__The task__.
Return exactly the span of lines in the following data that opens with the line containing "Close-up of heavy-chain Lys52" and closes with the line containing "Another design paired". Include nothing else.

⁂

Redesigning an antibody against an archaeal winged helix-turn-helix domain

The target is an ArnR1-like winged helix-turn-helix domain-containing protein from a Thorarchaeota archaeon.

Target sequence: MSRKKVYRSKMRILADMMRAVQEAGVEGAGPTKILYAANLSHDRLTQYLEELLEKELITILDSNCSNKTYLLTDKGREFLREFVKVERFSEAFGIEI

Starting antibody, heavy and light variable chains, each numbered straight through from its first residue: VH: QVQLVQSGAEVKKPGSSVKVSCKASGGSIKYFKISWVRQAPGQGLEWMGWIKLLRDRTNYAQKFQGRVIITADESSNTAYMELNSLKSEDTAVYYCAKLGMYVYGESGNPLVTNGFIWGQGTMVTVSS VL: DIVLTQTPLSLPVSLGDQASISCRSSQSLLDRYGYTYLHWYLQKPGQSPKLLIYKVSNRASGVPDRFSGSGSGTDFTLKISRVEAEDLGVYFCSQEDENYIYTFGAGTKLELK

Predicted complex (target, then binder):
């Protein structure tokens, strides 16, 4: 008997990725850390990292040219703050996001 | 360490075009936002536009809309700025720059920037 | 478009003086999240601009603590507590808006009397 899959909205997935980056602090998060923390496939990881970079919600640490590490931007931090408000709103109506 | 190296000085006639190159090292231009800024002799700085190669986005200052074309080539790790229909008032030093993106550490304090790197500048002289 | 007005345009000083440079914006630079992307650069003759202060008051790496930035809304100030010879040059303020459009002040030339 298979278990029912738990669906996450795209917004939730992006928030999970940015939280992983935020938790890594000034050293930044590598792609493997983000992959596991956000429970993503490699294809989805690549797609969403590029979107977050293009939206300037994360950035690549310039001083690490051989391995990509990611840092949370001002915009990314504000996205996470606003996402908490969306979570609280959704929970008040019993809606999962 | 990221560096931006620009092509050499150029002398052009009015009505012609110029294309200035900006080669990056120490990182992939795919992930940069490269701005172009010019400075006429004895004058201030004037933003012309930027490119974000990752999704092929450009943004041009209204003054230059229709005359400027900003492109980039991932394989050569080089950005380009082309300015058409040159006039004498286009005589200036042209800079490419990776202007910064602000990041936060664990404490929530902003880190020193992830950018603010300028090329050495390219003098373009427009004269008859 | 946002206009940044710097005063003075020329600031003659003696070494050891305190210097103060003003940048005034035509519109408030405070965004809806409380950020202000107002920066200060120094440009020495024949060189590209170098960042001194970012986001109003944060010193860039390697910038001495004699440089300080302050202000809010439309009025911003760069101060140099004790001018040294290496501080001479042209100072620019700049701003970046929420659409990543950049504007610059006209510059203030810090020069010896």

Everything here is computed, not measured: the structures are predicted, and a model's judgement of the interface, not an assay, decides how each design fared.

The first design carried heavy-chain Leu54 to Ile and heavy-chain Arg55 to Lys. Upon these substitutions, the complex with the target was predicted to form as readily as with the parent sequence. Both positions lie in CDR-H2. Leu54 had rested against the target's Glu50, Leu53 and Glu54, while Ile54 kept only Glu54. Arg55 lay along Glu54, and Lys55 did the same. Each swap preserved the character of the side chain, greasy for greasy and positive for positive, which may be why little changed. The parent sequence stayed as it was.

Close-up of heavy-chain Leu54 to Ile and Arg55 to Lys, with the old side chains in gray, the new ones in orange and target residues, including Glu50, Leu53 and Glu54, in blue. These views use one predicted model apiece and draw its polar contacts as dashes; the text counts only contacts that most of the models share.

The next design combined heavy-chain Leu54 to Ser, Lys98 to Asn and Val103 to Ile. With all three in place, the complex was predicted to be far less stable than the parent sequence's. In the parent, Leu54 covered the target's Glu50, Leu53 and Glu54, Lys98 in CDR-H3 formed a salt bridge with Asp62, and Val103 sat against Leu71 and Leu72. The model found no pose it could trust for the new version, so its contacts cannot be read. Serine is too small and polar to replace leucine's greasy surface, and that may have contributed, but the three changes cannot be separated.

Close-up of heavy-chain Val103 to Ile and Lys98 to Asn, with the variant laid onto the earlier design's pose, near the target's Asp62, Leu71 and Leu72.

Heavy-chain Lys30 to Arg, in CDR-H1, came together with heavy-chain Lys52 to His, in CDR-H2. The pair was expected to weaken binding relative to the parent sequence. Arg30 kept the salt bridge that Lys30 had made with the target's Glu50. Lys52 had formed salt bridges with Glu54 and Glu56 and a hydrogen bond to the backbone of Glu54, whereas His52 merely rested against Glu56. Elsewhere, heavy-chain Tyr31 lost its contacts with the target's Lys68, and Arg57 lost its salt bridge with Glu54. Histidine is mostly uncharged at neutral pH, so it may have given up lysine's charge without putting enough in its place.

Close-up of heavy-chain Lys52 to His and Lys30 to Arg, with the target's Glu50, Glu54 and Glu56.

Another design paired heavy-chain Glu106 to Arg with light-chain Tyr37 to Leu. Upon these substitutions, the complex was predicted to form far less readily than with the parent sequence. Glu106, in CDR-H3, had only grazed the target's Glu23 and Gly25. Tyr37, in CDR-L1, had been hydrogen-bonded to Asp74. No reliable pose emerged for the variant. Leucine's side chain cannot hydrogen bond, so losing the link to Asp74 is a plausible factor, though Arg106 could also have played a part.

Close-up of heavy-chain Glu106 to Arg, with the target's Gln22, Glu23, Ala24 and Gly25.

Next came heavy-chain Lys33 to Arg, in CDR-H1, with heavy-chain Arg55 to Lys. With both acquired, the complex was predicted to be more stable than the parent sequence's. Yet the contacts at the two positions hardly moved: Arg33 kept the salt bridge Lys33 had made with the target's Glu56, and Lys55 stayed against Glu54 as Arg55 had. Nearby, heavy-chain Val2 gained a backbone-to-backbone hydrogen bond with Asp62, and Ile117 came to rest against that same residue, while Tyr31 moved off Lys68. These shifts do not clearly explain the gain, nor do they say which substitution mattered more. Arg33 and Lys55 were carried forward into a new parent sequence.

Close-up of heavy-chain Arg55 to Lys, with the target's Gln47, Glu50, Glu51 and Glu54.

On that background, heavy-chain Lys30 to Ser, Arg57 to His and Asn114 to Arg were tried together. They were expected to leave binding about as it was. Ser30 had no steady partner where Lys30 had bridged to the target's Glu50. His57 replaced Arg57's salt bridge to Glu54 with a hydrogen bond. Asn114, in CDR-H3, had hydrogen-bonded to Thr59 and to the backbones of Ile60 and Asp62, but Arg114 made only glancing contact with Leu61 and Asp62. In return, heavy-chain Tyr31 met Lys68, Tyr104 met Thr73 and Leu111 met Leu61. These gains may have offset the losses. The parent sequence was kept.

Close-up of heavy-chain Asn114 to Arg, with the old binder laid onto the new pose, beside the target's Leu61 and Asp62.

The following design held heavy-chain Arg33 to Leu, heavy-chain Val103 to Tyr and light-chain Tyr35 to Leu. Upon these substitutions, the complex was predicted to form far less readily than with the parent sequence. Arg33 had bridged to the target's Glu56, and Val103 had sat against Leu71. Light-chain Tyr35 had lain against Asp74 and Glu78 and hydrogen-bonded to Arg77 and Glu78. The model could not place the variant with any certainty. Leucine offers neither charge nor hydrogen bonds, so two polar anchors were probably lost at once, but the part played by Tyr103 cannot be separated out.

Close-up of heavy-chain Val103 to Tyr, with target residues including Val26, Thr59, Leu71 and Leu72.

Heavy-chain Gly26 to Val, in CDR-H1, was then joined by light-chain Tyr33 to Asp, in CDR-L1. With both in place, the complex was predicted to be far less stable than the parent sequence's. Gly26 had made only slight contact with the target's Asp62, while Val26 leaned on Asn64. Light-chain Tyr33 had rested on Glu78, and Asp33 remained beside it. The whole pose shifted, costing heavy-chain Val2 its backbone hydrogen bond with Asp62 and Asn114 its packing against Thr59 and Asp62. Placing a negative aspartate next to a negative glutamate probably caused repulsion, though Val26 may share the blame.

⁂

__Solved problem__.
Close-up of heavy-chain Lys52 to His and Lys30 to Arg, with the target's Glu50, Glu54 and Glu56.

Another design paired heavy-chain Glu106 to Arg with light-chain Tyr37 to Leu. Upon these substitutions, the complex was predicted to form far less readily than with the parent sequence. Glu106, in CDR-H3, had only grazed the target's Glu23 and Gly25. Tyr37, in CDR-L1, had been hydrogen-bonded to Asp74. No reliable pose emerged for the variant. Leucine's side chain cannot hydrogen bond, so losing the link to Asp74 is a plausible factor, though Arg106 could also have played a part.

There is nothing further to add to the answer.